With the close of AT&T's acquisition of Time Warner (now WarnerMedia) last week, Lesser, who joined AT&T in October to run its new advertising and analytics unit, will now get the chance to act on his vision of making the TV ad business operate more like digital.
Lesser, who previously oversaw billions in ad spending as CEO of GroupM's North American operations, is a popular man at Cannes this week, with many in the industry anxious to see how he plans to effect change.
There was no contingency plan for Lesser if AT&T's proposed acquisition of Time Warner was blocked by the Department of Justice. Lesser was counting on content from Time Warner's portfolio of networks, which include TBS and TNT, in order to execute his vision: an ad platform for TV and video.
"The future state of the ad business is a platform business," Lesser says from a suite in the Carlton Hotel in Cannes less than a week after the acquisition closed. "Google and Facebook prove that platforms rule. When you make it easy for advertisers to efficiently buy at scale and generate performance, that's what they will choose."
Lesser and his team are working toward a buying platform that will include more than TV and digital video ad inventory. "It is our intention to sell every advertising format," like display and native, he says.
As AT&T "furiously" builds a fully automated platform, one of the first tangible opportunities is the ability for the company to share its mobile and TV data with Turner to help them improve their own audience-driven TV ad products, Lesser says.
And in an effort to reinvent how consumers view advertising, AT&T will look to test concepts that can help reduce commercial clutter.
"Because we have DirecTV, we are the only company that knows you are watching a big screen in your living room wall and you have a small screen in your pocket," he says. With this knowledge, AT&T can then have an icon appear on the TV screen during a show that indicates there's a mixed-reality experience on your phone. And without ever interrupting the content, consumers would be able to receive a targeted commercial message on their phone.
"I think we can significantly reduce loads, but it is going to take time," Lesser says, stopping short of predicting just how much commercial time might be cut out of programming.

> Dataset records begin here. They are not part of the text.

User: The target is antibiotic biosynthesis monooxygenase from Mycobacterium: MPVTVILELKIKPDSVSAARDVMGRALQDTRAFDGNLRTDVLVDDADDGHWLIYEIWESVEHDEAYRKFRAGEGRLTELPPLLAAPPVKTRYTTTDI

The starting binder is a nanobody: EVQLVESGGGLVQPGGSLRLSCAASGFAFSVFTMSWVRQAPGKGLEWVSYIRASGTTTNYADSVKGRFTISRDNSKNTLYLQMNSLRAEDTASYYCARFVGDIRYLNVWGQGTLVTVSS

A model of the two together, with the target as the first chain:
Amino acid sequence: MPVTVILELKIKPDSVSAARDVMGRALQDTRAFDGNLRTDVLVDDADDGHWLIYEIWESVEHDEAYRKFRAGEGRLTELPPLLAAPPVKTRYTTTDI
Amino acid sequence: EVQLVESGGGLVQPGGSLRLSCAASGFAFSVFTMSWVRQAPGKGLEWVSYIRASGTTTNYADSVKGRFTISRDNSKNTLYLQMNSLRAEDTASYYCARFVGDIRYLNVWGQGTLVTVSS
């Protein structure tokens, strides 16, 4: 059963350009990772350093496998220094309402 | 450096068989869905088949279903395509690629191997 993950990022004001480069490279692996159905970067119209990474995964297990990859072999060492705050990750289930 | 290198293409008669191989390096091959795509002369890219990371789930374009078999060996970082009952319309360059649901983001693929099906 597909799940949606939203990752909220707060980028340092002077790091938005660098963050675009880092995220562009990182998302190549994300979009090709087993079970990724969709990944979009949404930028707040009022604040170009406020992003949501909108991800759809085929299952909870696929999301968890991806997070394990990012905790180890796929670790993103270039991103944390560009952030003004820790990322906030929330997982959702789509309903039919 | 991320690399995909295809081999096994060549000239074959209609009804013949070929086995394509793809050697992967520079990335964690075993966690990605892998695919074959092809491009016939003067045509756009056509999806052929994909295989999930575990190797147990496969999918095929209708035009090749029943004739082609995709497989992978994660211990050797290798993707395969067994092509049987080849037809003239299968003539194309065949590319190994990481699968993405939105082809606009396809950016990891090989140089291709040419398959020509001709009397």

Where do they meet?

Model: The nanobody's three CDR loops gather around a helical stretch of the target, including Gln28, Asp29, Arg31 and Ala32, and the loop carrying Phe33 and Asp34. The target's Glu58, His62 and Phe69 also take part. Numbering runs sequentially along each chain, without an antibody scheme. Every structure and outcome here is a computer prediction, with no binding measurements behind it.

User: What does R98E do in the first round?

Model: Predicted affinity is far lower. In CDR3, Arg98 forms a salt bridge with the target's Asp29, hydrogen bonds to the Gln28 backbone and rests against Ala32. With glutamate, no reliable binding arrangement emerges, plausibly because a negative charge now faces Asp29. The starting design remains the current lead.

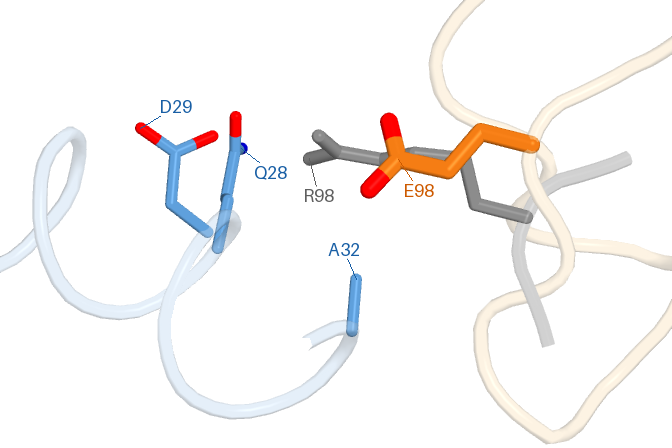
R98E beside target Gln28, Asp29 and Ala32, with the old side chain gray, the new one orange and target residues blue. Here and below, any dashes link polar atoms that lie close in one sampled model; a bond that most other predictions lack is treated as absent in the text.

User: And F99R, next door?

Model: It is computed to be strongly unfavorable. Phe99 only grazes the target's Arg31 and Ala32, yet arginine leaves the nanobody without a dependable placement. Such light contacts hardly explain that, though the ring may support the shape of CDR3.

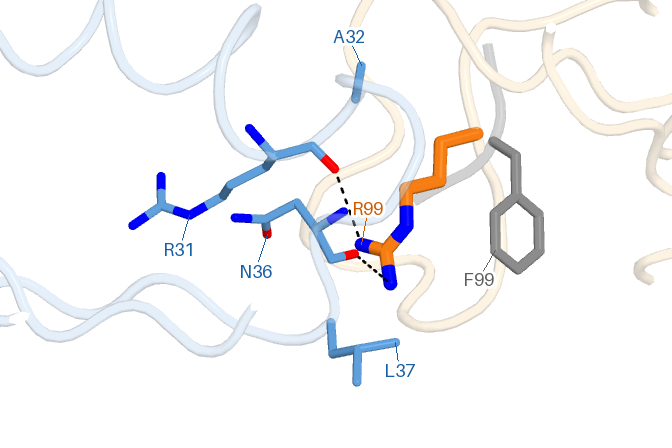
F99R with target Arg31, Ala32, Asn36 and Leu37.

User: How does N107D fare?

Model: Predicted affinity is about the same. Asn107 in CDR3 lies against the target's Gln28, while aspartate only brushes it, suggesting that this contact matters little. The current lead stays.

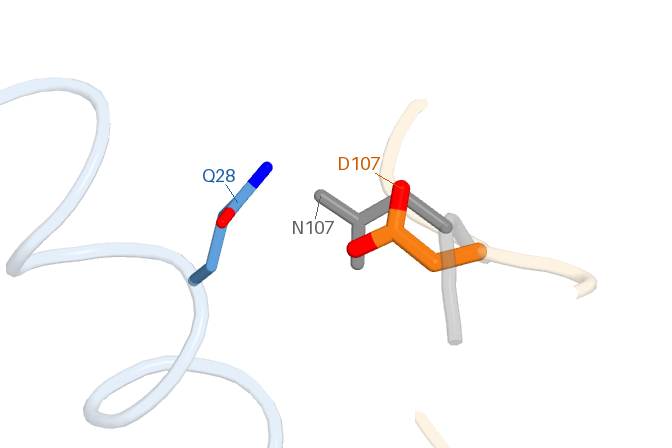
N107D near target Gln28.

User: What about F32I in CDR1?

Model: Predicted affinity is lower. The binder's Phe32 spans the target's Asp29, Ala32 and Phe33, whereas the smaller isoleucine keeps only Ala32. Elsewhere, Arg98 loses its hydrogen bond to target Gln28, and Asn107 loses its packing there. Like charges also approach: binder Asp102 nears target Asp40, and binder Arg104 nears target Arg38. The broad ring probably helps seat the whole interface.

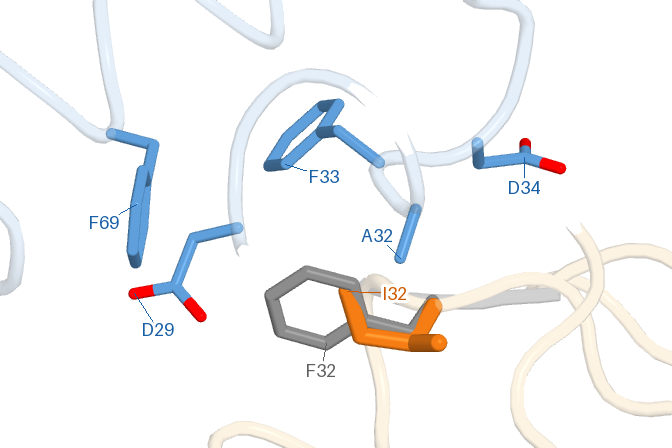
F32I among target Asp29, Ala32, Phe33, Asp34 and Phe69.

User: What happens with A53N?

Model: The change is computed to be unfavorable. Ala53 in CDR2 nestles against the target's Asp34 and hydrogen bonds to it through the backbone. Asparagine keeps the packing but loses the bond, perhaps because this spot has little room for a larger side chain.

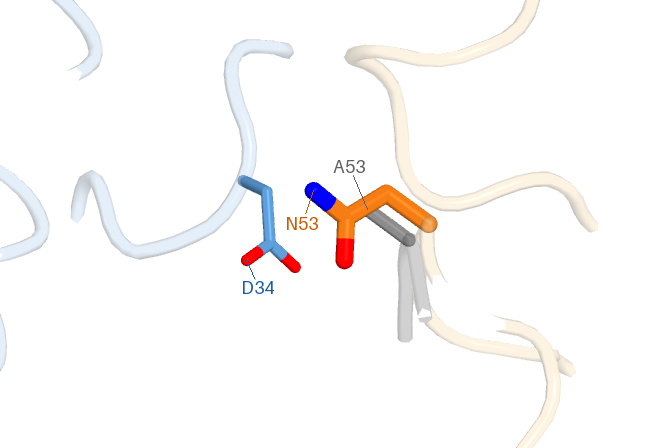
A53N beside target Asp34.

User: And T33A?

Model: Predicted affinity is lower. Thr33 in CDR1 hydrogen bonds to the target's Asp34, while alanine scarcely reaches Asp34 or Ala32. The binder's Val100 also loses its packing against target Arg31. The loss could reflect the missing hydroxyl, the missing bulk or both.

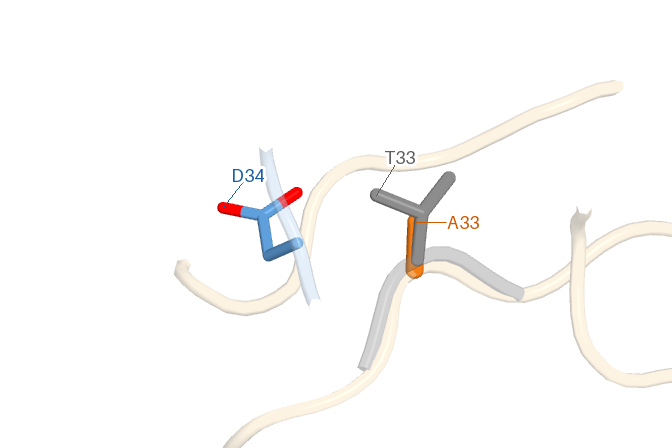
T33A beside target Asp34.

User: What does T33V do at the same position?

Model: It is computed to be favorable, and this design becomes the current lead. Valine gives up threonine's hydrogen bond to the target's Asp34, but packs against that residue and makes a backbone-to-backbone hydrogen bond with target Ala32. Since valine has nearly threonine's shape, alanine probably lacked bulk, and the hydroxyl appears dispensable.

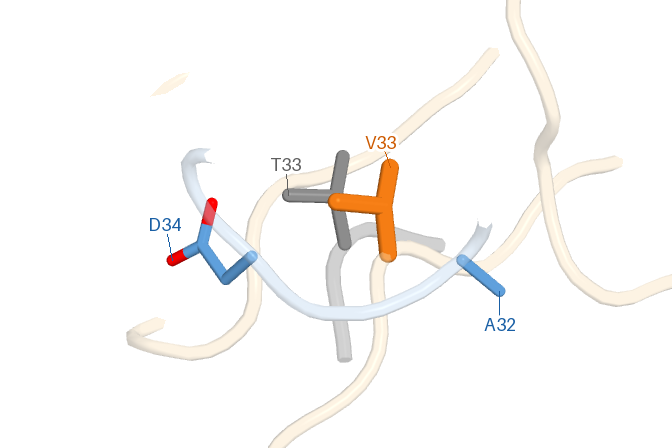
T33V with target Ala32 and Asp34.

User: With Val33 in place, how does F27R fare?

Moving forward, while Lesser says the TV upfronts – when networks look to secure commitments for the bulk of their commercial time for the following season – will continue to exist, it will be "less significant over time as advertisers have the ability to access audiences with data."
Lesser doesn't view Google or Facebook as AT&T's competition. "Those are pure digital platforms and they are very good at what they do, which is performance marketing," he says. "We have an opportunity to show advertisers that we understand their audiences as well as the digital platforms, but we can find those audiences in much higher quality content that is better for their brand and we can measure performance."